Deforestation & supply chain risks
The strong demand for mass timber projects is accompanied by growing concerns over deforestation, land conversion, and other potentially negative impacts to our forests. To determine the net environmental impact and benefits, the entire wood product lifecycle must be measurable and clearly understood. Supply chain transparency is essential to validate and ensure timber and lumber products are originating from sustainably-sourced and responsibly-managed working forests. As wood is consumed throughout the value chain, product inputs as well as any wood waste (destined for landfills) must be accounted for to better verify carbon footprint and GhG emissions. Opaque and highly fragmented supply chains, antiquated data collection & record keeping systems, and other legacy approaches, however, make it difficult to accurately measure, quantify, and validate end-to-end activities throughout wood product lifecycle and value chains.
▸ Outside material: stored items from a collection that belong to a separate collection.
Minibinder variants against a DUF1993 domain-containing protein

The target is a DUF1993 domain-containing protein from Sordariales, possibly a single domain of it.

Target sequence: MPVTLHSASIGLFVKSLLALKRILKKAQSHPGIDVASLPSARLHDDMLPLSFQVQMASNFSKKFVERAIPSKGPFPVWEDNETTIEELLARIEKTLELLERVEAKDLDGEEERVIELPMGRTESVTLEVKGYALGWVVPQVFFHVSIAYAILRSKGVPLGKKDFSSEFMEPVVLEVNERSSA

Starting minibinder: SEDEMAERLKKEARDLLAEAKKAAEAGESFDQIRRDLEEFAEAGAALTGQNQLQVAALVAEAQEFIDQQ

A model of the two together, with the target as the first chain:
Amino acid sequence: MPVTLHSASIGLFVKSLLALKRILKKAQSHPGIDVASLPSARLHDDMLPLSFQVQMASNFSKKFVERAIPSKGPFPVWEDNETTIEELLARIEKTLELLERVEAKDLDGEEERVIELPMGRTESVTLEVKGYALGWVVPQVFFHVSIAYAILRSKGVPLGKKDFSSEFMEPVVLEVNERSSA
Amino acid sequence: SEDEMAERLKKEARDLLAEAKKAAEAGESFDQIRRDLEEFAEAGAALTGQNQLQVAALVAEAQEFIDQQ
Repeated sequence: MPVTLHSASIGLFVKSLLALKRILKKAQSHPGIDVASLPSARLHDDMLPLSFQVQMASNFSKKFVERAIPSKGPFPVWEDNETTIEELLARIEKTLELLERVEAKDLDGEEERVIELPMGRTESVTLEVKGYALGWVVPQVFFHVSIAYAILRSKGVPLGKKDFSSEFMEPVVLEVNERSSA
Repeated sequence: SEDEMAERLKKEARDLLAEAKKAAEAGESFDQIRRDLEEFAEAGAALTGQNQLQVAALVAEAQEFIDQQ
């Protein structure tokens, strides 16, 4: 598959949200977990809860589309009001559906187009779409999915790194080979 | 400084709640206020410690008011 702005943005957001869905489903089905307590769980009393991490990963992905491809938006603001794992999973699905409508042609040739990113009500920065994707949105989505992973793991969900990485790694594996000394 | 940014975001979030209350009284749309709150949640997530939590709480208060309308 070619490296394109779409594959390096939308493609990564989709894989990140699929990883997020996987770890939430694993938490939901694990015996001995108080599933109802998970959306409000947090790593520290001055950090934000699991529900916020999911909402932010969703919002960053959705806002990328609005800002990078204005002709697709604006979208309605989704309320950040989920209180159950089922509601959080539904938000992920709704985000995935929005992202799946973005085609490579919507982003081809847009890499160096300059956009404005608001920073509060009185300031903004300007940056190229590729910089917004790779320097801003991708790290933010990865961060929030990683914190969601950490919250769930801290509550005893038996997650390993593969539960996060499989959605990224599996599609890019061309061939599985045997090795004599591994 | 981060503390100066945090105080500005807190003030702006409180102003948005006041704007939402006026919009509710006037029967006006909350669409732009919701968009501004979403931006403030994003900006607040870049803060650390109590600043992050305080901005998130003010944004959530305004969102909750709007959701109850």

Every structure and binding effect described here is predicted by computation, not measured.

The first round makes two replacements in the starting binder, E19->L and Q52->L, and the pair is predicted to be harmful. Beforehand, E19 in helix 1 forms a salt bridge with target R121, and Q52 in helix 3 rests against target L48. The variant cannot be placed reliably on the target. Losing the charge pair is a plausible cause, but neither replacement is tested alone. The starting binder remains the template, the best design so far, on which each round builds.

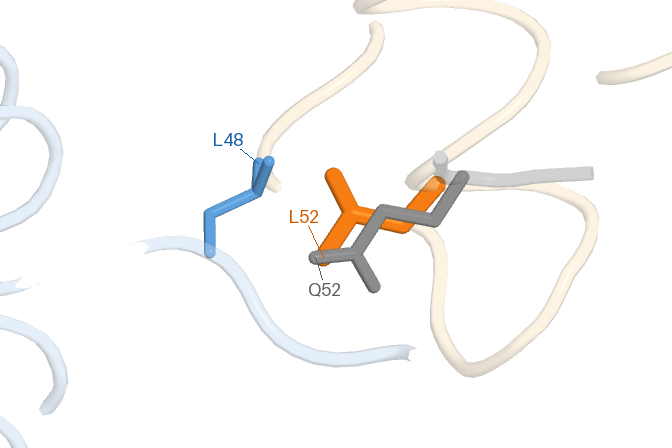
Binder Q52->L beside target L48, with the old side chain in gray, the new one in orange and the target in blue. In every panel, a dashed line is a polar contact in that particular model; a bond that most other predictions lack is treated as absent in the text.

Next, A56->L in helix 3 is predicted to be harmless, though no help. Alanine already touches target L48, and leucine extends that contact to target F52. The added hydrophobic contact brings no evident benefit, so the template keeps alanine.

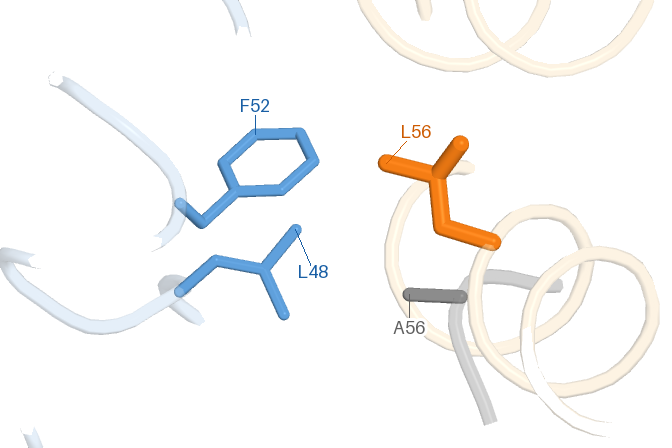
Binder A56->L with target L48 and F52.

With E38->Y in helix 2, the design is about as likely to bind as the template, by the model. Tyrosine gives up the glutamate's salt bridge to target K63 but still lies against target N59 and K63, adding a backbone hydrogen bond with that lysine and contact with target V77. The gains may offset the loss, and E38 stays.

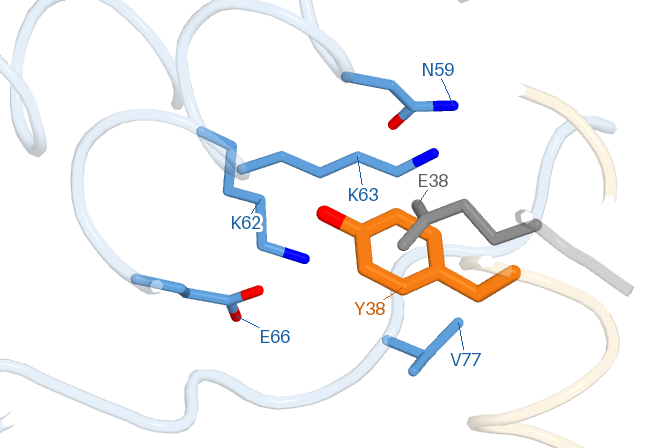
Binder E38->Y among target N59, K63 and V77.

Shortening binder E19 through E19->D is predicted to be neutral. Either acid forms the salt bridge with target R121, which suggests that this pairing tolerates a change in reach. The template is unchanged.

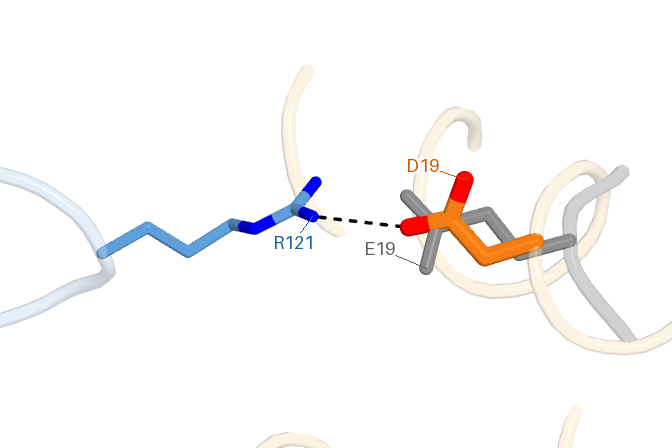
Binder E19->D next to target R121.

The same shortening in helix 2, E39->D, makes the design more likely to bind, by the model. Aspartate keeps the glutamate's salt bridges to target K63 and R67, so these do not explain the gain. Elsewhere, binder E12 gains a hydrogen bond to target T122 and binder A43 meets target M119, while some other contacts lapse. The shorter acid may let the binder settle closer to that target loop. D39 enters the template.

Technology and data-driven solutions are key
Determining the net environmental benefits of mass timber projects will ultimately require the collection of high integrity data to prove product origination, measure lifecycle events, and validate product and project claims. The use of latest technologies, i.e. mobile devices, drones, satellite, and connected sensors, should be utilized to accurately and timely record key data events and activities throughout wood product value chains and to measure environmental impact from harvest to final point of delivery.
Digitizing supply chains is an important first step but data is corruptible, perishable, and subject to alteration. Blockchain technology ensures the integrity of the collected data, which is secured, time-stamped, irreversibly recorded, and 24/7 auditable. Blockchain can be used to record among other things key data like latitude and longitude coordinates of harvest sites, unique IDs, and GPS events related to the granular tracking and tracing of wood products and components. Blockchain-based approaches will also help to streamline the sharing and reporting of data.
Leading organizations and early adopters are already starting to utilize blockchain technology in forestry supply chains. For example, The U.S. Endowment for Forestry & Communities and its ForesTrust Network, a growing consortium of enterprises and organizations, are using blockchain technology in forestry supply chains to validate product claims, optimize supply chains and digitally streamline workflows, comply with global regulations, and to advance sustainability and climate-smart goals.
Mass timber projects, as part of a broader portfolio of net zero and GhG reduction initiatives, can help us achieve our climate and sustainability goals. However, the use of cutting-edge technologies like blockchain throughout forestry value chains are essential to better measure, monitor, report, validate, and ensure the mass timber developments and other sustainability initiatives are achieving the intended environmental, conservation, and carbon reduction outcomes for which we aspire.